**Work task:** Report only how many lines of the records contain the word "down".

**Dataset records:**
· · · · · · ·

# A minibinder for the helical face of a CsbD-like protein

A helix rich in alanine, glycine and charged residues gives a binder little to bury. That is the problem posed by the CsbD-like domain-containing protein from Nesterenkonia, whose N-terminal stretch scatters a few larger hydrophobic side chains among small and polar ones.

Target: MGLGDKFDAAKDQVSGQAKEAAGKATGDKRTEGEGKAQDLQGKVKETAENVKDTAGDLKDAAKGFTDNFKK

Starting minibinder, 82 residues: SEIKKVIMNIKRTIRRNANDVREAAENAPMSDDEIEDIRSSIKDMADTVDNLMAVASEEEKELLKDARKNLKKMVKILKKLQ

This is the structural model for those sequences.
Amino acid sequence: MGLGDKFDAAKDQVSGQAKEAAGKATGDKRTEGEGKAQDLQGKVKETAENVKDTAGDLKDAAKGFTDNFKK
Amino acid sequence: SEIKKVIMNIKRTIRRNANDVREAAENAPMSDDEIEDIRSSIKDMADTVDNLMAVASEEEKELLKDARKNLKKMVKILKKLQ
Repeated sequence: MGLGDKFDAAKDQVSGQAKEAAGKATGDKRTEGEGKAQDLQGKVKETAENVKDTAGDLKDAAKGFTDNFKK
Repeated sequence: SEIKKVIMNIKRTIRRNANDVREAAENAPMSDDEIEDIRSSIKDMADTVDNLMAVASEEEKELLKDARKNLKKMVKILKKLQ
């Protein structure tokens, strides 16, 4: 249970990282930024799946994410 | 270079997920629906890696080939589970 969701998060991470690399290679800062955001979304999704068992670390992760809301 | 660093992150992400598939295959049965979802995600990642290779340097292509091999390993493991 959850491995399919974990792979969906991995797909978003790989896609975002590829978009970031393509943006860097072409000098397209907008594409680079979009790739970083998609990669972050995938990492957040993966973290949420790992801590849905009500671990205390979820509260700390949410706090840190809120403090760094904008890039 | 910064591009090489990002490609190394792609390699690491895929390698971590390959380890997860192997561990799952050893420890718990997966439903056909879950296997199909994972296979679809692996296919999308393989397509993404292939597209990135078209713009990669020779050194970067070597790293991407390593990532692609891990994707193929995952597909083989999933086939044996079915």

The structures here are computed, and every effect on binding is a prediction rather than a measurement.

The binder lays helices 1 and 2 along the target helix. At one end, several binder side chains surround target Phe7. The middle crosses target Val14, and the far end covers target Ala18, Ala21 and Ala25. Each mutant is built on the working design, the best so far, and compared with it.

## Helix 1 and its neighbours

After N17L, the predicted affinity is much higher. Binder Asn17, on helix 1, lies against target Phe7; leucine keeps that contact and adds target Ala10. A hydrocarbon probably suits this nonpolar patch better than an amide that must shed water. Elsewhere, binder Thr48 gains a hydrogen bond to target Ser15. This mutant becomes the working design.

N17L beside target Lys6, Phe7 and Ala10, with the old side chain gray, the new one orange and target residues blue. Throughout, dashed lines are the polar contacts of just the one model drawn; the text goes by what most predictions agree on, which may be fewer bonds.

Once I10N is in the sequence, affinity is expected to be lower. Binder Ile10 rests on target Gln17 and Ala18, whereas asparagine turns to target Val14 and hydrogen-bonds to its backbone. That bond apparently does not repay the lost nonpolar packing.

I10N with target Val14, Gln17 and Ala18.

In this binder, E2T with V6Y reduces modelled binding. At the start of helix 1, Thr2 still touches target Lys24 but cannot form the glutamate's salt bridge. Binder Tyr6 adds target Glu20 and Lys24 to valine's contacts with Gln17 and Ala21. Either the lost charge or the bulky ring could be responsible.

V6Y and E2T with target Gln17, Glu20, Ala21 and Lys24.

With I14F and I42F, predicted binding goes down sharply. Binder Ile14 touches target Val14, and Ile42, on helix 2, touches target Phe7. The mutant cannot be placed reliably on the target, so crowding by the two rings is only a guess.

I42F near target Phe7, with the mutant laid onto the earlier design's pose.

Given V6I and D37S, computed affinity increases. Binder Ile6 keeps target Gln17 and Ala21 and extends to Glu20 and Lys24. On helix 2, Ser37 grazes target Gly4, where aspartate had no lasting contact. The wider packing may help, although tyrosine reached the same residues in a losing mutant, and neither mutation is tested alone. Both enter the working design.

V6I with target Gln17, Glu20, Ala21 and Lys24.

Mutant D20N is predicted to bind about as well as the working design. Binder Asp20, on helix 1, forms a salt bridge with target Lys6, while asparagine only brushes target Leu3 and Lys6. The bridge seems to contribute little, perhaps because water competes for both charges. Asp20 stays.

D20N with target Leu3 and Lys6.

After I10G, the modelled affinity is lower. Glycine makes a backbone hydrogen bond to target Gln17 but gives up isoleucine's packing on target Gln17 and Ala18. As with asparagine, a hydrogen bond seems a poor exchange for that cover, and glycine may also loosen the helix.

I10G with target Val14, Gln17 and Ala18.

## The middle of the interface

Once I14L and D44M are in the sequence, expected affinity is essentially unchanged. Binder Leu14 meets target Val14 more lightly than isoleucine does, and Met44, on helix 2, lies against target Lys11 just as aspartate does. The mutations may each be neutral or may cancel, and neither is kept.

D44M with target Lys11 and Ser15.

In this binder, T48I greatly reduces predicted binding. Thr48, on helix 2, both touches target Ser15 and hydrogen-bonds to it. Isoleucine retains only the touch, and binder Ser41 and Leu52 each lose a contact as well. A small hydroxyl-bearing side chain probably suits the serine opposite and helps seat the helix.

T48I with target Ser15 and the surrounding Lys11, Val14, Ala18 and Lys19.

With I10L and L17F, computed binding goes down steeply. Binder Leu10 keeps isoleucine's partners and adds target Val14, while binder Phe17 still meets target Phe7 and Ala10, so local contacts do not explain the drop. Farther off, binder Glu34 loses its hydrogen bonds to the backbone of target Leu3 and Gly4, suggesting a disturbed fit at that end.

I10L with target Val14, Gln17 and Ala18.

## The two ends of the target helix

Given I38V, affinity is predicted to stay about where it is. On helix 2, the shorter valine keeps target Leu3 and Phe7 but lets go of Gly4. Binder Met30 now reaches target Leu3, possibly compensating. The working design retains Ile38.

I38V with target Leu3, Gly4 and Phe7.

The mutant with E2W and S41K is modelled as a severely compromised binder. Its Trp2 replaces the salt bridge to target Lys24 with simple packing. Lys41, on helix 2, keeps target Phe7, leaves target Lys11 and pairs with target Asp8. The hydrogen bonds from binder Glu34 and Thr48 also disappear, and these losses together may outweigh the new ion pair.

· · · · · · ·

**Response:** 2